Determine the count of lines in the following entries that contain the string "tighter". Write only the number.

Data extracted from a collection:
________________________

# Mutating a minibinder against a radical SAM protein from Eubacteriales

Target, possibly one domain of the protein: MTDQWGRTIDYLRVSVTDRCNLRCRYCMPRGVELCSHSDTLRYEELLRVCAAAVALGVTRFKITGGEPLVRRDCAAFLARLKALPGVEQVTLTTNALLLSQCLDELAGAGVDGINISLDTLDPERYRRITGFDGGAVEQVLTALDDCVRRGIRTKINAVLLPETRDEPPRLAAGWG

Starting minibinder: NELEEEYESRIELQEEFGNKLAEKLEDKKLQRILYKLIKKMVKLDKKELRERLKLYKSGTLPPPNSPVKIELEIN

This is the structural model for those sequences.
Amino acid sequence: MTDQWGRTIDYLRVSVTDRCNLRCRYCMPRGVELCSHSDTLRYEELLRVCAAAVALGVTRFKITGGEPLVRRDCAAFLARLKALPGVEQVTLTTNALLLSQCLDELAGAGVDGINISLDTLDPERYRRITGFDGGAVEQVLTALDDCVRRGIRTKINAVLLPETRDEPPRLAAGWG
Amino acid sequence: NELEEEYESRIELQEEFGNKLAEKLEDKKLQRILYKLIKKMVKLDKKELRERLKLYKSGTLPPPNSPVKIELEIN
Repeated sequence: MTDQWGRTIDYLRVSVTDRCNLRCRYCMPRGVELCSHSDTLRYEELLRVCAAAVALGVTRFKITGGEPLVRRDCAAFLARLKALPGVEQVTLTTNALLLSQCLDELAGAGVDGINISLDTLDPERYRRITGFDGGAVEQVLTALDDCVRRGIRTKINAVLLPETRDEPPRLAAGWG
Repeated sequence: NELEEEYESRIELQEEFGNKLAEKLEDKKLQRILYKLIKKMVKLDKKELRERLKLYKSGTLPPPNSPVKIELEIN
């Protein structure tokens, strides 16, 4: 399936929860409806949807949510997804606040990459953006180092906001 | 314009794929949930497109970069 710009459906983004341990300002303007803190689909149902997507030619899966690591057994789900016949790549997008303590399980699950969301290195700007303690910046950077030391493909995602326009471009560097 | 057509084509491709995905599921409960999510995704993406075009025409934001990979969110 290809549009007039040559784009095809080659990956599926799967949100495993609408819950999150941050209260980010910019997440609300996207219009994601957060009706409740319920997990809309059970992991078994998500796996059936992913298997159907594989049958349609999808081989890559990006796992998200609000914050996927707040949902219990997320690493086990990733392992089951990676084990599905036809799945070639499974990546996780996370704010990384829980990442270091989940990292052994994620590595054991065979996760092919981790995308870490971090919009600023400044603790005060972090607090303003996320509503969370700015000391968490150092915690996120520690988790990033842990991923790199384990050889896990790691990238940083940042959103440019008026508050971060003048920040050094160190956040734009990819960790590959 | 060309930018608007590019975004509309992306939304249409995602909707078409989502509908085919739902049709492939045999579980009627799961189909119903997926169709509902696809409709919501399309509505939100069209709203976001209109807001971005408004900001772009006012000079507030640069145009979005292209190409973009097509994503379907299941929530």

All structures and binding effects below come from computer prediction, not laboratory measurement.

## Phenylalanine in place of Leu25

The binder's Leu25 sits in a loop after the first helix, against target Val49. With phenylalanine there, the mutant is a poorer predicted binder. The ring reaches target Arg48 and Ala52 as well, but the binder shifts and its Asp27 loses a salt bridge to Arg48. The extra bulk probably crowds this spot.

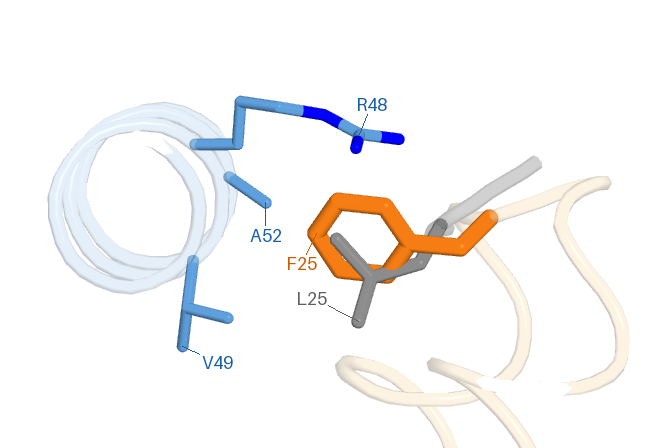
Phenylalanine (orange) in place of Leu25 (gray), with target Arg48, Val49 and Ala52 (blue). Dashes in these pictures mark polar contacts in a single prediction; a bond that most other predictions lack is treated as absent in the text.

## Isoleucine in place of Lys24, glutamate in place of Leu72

________________________

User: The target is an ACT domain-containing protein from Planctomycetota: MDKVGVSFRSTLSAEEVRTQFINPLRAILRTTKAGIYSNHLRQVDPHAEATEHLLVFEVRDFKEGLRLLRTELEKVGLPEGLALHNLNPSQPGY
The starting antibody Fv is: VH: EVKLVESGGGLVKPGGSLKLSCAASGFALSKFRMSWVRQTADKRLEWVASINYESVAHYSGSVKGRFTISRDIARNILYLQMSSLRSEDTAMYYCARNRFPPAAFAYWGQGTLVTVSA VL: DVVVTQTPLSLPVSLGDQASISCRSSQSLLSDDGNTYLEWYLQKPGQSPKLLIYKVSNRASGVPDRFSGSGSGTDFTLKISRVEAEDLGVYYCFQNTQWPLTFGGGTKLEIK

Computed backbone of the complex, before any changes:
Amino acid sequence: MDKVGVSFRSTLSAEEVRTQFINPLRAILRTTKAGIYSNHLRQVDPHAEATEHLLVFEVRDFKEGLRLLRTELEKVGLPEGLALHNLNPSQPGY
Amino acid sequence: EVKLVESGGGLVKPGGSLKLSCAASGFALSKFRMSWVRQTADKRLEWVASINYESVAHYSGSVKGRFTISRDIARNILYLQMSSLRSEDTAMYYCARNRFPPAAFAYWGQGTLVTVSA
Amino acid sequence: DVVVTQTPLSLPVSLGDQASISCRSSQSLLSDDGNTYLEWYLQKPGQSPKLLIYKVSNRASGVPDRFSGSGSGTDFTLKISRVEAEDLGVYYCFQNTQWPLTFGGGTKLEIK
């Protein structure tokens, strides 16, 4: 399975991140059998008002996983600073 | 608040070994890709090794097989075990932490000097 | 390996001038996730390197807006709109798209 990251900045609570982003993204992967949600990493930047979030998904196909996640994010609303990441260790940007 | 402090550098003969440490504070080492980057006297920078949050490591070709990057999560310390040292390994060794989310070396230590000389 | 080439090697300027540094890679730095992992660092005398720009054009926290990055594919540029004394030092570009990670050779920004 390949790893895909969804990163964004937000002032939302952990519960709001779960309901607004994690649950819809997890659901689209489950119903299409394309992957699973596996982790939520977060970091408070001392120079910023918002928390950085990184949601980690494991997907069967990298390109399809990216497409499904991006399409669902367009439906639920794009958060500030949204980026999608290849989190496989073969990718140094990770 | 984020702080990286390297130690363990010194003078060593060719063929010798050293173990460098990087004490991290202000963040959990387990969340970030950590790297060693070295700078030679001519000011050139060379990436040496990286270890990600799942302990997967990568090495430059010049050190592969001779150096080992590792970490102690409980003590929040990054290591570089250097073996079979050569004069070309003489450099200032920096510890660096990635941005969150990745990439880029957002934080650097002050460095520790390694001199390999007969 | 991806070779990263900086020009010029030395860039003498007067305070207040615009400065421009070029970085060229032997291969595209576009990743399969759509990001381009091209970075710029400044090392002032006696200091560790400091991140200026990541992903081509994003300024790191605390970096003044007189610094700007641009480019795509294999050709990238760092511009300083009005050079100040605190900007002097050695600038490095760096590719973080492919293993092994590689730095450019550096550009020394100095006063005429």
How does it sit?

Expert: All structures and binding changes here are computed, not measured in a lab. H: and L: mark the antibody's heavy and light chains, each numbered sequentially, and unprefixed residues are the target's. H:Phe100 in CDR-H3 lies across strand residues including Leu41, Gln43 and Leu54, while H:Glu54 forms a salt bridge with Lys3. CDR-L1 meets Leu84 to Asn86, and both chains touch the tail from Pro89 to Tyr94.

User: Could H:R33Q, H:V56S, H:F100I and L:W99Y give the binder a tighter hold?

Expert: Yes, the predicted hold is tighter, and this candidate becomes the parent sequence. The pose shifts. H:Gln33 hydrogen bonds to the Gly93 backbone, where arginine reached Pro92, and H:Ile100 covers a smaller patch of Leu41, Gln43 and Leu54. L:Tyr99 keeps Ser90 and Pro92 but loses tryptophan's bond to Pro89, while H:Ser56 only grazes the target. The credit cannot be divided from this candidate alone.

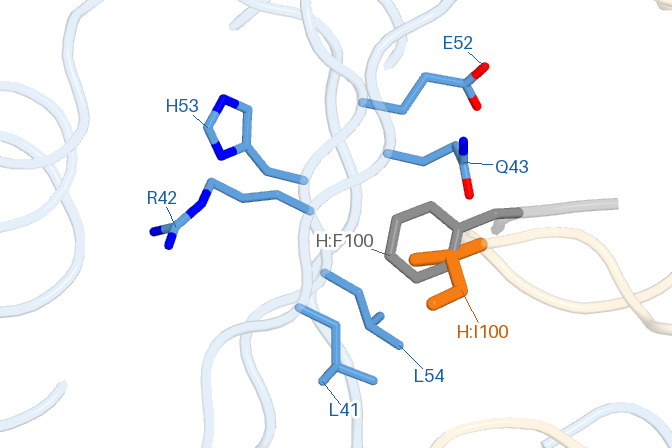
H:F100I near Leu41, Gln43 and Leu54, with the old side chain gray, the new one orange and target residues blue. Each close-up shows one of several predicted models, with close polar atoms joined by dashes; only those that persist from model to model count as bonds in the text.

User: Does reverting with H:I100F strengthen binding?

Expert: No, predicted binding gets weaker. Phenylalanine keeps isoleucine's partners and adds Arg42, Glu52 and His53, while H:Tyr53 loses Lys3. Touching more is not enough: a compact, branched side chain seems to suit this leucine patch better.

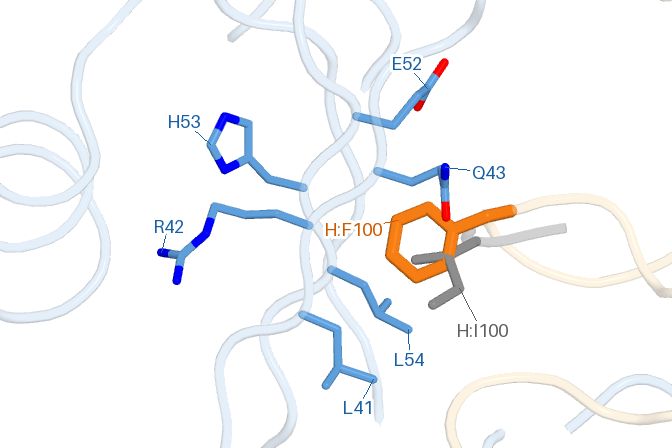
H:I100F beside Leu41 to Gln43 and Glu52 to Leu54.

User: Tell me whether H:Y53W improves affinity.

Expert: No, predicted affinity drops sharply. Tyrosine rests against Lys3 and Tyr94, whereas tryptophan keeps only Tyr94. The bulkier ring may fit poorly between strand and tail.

________________________

SOLUTION TO THIS TASK: 2